Channel Islands Surfboards was founded by Al and Terry Merrick in Santa Barbara, California, in 1969. Over the past 50 years, it has helped surfers like Tom Curren, Kelly Slater, Lisa Andersen, Kim Mearig, Adriano De Souza and Sofia Mulánovich earn a combined total of 20 World Champion titles.
Britt Merrick, the son of Al and Terry, was pretty much raised in the factory and started shaping in 1990. After serving as a pastor for the last two decades, last year Britt took ownership of the company and is now the CEO and head shaper. He designs boards for Dane Reynolds, Lakey Peterson, Mikey February, Parker Coffin, Connor O'Leary, Sage Erickson, Bobby Martinez and the Gudauskas brothers, to name a few. We caught up with Britt in his surfboard factory in Carpinteria in early March.
WSL: How different are the surfboards for each of your other team riders, apart from the obvious weight and height changes.
Britt Merrick: All the ream rider's boards are very different. It's amazing how one great rocker or design will work for one surfer and not another. They all want something different, and that's part of the fun and part of the challenge to work out who needs what. Even if they like the same rocker, they'll like different rails, different tuck, different tail outline, and thickness. So that means they are on very different boards.
Do they often change the designs, or request something radically different?
Some surfers want the boards exactly the same every time. They draw confidence from that approach, and so we are just dialing in the smallest details so they know how the board will react.
Other surfers, however, will get to that place of it being super dialed in, and then they want to feel something different or draw different lines. So that's two different challenges that keep you on your toes.
Did the last year without competition change the way you shaped for the team?
It was an individual choice. Take Lakey Peterson for example; she took that time as a chance to work as if nothing had changed. She stayed the course, and maintained the same boards and kept refining them.
Other surfers took a different tack. Sage took a more laid-back approach. She tried some of our more out-there models and had fun. That wasn't a case of being less serious or committed, but just what works for her and where her head space was. Then we ramped back up when the competitions were called on.
Speaking of the new events, did that change your approach to the quivers the surfers had for Australia?
There were definite changes made when Bells and Snapper were out, and we made adjustments as there are more beachbreaks involved. But the CT surfers ride such similar craft across most locations that those tweaks were subtle.
How much do the pros' boards designs feed into the boards you sell to average surfers?
There is a direct link between the pros boards and the stock boards, but I think a lot of that link comes from what the shapers learn when working with really good surfers.
So, I'll develop a really good rocker with a good surfer and then I'll have to detune it a little bit for production. The interaction with the team riders is the R & D phase. It's a bit like car companies with their racing teams; you push the technology and the designs trickle down to the production models.
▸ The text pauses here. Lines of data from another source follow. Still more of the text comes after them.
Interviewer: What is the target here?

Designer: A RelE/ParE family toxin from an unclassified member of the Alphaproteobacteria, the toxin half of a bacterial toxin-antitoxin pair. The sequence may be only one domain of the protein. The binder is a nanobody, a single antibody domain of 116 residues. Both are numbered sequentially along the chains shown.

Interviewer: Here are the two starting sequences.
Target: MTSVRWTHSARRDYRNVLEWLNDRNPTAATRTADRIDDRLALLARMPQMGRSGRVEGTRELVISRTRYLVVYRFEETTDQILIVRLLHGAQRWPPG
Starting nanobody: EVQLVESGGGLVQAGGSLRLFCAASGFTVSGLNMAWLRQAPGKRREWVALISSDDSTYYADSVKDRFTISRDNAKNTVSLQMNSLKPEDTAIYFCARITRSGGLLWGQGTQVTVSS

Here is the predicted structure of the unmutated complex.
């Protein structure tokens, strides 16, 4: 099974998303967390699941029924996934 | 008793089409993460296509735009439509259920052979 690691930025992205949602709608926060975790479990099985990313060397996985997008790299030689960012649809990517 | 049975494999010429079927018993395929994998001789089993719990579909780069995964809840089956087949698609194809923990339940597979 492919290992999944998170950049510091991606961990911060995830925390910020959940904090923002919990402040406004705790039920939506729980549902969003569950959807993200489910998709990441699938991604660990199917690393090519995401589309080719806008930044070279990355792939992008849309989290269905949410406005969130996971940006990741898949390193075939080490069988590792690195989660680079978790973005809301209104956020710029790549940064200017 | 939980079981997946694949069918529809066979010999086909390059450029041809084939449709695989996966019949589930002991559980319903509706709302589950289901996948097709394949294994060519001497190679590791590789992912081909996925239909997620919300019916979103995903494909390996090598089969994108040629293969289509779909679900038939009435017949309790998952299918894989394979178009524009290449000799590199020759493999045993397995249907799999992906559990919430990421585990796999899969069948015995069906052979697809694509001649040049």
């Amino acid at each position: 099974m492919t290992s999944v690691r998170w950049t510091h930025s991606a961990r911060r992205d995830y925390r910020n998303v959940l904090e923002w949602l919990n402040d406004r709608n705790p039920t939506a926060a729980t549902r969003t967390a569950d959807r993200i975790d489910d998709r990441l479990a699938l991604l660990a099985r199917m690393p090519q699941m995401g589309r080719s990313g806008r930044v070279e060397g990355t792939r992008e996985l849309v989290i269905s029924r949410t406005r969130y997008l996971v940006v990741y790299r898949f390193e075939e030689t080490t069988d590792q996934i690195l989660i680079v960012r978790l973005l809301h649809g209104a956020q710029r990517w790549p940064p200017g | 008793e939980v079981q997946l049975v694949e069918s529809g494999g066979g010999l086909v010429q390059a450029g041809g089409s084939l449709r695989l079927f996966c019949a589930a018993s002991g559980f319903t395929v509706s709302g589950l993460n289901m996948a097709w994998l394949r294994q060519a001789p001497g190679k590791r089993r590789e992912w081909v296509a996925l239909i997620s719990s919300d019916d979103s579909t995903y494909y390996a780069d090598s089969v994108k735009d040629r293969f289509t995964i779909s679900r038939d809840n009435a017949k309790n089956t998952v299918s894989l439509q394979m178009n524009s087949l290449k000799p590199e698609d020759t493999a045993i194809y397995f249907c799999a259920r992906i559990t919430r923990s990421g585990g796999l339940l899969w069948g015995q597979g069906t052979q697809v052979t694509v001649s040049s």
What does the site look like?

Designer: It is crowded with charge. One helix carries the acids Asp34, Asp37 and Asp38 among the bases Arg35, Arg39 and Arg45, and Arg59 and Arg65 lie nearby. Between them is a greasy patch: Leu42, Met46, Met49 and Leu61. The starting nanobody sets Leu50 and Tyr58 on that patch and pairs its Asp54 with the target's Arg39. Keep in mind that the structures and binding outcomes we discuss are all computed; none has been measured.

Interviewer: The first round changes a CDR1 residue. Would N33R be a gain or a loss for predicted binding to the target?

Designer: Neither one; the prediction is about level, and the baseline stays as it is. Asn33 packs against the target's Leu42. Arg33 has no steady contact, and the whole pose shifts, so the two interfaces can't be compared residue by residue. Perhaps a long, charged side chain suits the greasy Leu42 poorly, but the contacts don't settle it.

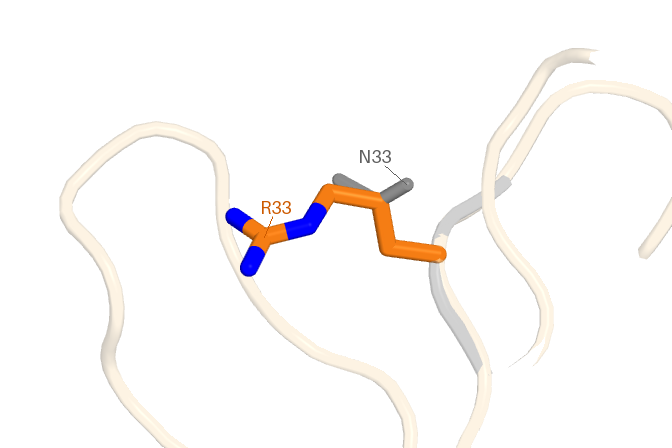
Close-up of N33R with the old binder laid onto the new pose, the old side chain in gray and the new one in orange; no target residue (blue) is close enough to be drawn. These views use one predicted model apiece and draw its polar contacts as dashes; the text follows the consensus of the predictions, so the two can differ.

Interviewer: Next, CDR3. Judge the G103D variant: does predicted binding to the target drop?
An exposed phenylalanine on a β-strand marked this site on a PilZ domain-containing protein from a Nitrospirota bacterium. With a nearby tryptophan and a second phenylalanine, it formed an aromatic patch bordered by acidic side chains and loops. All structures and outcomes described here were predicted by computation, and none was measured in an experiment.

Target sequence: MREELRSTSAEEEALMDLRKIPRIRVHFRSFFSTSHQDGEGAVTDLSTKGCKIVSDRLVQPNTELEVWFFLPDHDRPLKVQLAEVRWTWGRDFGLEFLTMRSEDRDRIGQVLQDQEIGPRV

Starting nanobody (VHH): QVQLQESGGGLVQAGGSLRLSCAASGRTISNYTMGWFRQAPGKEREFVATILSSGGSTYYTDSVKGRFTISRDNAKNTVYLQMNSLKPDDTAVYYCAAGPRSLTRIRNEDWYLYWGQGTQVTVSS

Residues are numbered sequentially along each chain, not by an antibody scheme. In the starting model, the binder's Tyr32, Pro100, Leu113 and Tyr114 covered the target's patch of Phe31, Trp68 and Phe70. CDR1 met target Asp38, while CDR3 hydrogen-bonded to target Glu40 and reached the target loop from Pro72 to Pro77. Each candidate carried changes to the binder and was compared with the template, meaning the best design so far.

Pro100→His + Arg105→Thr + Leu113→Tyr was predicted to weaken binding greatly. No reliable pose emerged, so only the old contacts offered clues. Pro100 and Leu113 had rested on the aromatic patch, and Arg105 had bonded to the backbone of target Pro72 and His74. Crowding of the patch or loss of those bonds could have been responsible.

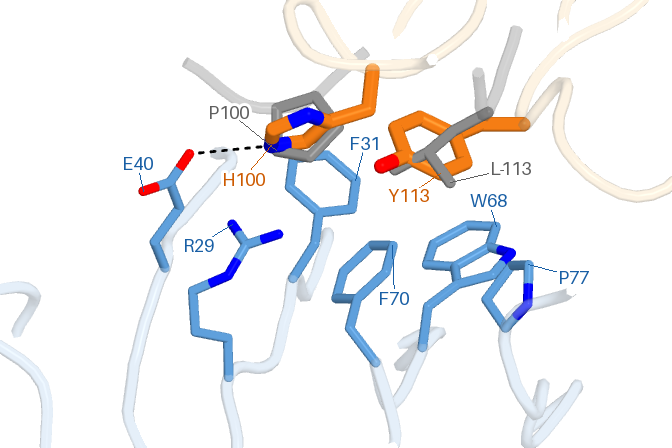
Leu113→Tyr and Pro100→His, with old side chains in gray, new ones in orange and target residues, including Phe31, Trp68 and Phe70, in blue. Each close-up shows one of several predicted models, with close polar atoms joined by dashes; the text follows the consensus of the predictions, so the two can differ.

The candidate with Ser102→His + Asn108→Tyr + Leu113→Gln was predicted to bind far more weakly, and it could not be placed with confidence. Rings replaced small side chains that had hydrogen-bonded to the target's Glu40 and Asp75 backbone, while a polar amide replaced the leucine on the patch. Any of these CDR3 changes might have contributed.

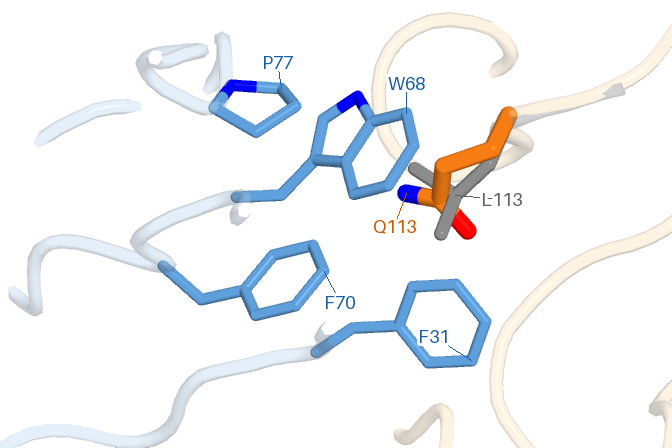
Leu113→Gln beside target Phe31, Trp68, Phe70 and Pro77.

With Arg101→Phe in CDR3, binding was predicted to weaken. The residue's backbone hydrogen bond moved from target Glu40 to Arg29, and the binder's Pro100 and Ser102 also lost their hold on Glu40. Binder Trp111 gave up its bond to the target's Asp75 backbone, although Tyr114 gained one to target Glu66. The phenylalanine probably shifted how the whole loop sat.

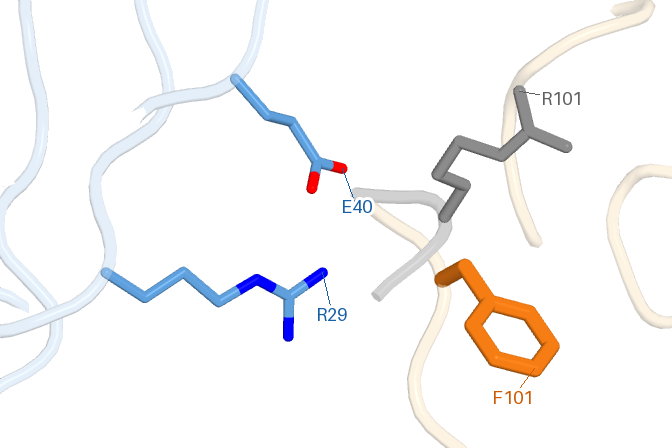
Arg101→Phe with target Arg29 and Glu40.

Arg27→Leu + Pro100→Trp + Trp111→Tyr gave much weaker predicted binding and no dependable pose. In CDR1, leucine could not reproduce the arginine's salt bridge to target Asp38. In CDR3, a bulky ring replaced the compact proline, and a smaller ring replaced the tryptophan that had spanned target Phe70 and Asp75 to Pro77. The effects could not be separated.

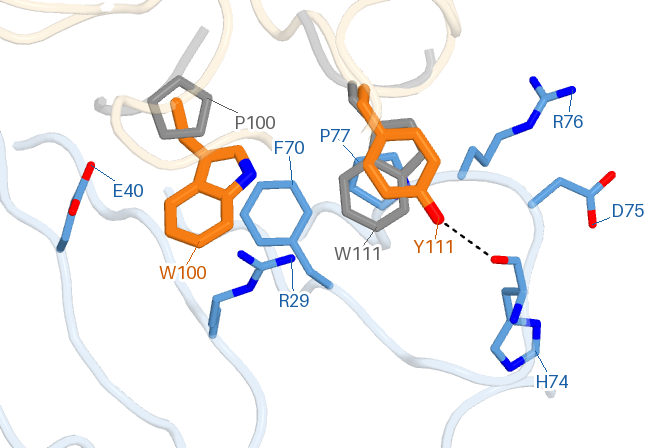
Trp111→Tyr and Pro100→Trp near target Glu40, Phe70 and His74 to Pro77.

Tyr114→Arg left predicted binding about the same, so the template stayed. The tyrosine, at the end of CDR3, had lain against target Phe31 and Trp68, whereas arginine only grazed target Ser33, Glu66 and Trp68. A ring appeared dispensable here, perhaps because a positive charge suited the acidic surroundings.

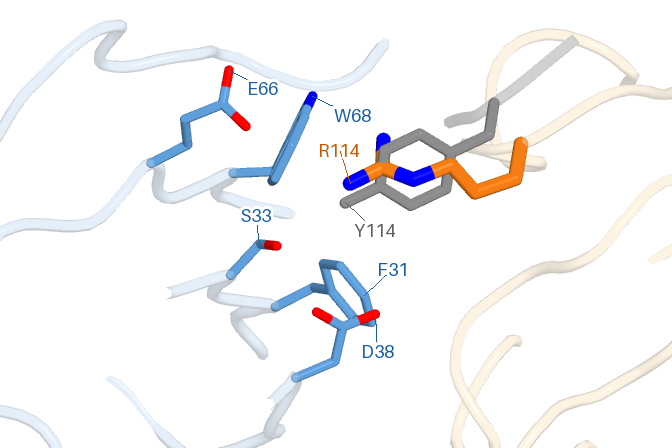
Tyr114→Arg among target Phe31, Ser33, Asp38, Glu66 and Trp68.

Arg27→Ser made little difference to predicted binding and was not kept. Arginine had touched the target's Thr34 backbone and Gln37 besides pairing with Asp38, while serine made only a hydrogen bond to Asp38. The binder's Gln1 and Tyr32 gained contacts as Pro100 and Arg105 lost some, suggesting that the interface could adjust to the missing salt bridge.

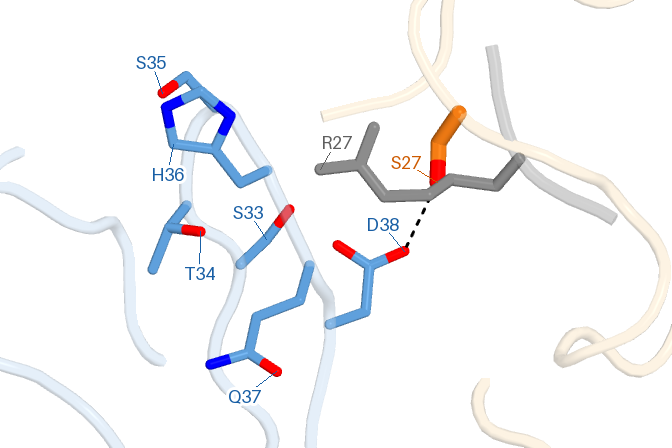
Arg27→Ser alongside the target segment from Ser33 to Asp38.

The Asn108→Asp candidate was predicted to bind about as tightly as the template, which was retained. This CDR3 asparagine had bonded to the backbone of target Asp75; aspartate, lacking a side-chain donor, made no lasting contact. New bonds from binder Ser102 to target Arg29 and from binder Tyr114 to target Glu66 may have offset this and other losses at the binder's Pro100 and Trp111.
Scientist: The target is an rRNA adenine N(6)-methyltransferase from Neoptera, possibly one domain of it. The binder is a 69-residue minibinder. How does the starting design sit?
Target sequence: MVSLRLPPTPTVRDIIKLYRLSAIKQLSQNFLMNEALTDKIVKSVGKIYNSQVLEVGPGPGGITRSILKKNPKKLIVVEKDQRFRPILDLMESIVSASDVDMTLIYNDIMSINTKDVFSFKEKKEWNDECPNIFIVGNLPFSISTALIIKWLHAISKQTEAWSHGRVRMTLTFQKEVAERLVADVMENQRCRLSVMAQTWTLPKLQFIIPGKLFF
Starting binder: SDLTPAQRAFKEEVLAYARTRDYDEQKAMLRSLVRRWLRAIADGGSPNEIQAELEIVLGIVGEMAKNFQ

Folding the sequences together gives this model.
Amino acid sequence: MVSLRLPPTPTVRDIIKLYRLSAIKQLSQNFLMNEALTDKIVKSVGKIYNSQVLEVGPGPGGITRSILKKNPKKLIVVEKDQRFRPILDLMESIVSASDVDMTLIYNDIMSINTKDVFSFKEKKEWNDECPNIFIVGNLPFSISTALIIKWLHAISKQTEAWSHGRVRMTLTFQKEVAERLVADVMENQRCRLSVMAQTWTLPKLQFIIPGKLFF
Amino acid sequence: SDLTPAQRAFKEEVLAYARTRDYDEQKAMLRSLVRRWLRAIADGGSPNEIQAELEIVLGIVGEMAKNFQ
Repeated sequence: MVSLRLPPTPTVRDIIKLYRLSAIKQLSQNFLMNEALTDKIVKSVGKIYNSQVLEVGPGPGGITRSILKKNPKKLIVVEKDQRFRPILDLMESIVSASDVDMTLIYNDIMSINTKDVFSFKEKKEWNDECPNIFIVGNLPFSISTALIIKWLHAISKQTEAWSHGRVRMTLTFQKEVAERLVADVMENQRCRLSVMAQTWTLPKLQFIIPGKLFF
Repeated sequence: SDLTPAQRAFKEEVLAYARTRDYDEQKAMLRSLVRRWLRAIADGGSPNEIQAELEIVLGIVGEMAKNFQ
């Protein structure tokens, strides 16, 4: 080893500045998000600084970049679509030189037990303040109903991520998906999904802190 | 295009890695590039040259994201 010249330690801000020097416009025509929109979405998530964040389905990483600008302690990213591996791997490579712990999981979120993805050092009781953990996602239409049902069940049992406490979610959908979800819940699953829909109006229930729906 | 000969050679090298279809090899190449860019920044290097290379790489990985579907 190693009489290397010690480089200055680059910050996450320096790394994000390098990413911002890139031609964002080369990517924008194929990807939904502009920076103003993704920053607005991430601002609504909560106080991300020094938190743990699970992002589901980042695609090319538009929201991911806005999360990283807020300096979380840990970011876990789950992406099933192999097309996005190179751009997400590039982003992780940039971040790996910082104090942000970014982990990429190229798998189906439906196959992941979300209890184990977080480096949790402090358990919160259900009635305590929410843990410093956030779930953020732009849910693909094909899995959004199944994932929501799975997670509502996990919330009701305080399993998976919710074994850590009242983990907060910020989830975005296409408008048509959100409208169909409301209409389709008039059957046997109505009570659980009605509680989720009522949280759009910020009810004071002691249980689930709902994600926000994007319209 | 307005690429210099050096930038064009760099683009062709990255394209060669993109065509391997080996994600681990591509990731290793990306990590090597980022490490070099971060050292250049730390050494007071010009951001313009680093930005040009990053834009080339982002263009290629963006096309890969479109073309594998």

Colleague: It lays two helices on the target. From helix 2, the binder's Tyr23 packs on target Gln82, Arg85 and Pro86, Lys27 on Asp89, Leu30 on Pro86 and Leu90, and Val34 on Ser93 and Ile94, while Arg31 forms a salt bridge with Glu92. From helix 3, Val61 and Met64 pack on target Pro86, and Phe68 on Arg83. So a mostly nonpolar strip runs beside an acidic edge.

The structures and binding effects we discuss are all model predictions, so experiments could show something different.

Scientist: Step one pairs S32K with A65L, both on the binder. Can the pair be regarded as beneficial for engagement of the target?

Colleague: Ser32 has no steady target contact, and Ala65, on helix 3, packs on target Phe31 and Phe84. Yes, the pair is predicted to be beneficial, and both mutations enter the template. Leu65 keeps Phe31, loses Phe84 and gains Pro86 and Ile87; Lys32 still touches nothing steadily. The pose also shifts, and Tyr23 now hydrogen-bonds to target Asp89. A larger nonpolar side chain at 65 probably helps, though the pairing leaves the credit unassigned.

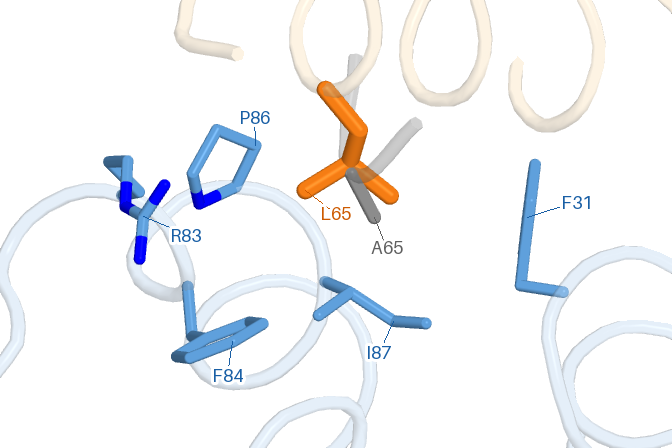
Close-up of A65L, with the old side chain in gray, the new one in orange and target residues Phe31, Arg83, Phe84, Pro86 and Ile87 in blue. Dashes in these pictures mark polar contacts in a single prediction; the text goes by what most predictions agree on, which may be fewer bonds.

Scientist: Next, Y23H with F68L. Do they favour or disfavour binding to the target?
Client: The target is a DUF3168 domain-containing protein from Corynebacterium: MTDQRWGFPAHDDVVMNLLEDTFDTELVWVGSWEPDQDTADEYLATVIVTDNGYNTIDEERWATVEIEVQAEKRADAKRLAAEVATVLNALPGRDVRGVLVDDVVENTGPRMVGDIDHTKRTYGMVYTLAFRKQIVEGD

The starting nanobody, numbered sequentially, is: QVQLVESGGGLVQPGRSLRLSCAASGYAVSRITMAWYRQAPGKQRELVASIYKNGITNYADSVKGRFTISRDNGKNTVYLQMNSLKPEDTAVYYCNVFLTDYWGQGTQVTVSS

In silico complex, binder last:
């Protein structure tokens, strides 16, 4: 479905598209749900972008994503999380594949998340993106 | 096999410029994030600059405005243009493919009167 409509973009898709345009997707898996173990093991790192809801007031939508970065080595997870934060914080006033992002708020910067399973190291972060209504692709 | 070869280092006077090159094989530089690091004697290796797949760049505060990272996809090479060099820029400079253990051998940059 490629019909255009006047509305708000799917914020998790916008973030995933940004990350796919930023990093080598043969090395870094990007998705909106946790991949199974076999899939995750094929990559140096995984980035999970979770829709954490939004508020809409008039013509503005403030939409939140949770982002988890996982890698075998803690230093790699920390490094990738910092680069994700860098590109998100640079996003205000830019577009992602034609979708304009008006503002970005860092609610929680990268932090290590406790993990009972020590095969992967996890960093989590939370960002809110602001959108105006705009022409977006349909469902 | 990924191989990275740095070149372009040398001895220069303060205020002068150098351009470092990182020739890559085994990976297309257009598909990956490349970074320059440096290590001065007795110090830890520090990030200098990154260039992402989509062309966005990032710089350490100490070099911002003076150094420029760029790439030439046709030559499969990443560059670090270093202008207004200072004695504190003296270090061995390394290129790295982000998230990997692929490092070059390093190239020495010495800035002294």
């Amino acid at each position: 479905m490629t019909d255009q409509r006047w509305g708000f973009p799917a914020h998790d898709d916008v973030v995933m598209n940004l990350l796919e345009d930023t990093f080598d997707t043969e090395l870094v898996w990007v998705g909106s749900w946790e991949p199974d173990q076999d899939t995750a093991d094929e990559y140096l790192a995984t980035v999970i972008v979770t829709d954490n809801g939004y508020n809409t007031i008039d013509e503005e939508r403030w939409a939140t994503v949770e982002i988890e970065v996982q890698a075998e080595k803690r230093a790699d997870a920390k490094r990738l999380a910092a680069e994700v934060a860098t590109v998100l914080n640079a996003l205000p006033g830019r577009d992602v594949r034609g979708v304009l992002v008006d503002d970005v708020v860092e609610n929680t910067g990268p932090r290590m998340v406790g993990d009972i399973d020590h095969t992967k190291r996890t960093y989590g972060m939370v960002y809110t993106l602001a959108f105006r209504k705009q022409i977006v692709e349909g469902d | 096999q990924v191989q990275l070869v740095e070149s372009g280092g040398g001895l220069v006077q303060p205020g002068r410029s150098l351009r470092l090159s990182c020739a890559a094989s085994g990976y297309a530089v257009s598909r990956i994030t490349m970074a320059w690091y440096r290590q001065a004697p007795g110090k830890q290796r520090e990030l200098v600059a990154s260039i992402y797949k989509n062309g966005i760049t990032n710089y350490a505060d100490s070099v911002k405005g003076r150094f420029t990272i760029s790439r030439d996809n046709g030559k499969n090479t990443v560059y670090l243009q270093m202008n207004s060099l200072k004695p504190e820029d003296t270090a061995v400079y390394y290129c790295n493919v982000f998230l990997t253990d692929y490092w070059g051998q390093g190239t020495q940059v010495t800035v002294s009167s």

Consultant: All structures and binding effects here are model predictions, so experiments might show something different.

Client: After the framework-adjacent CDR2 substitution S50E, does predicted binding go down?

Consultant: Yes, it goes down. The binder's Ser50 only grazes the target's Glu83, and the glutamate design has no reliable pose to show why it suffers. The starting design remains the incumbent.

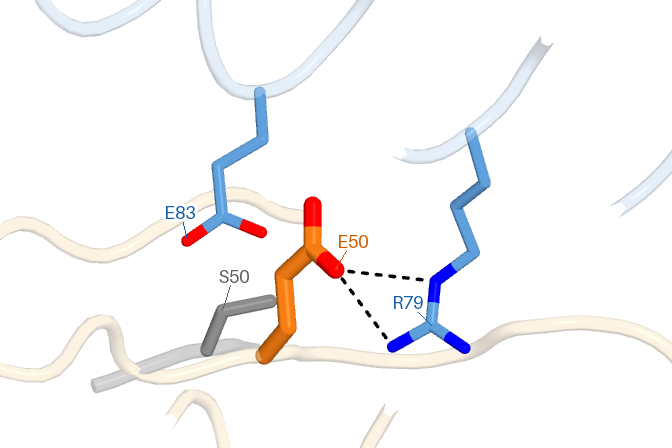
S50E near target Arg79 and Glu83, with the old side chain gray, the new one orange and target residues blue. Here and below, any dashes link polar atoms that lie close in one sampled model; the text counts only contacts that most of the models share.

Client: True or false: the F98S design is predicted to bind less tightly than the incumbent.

Just how in-depth is that relationship with the surfers and their boards?
I surf Rincon every time there are waves and talk to normal surfers who are super dialed into design. They can talk on a granular and smart level about how their boards perform. However, with the professionals, the stakes are much higher. Part of my job is to educate those surfers on their equipment because their livelihood depends on it.
What is most exciting right now in your shaping? And where will it take you in 2021?
My greatest joy is working with team riders and great surfers. I love the challenge of how demanding their talent and mind space are. That keeps me really sharp. The challenge of identifying what designs each surfer needs and dialing it in is what I enjoy. And through that journey comes a relational component that I love. The one-to-one time in the shaping bay, the times together in the surf. It's how we can help each other reach our goals that gets me out of bed in the morning.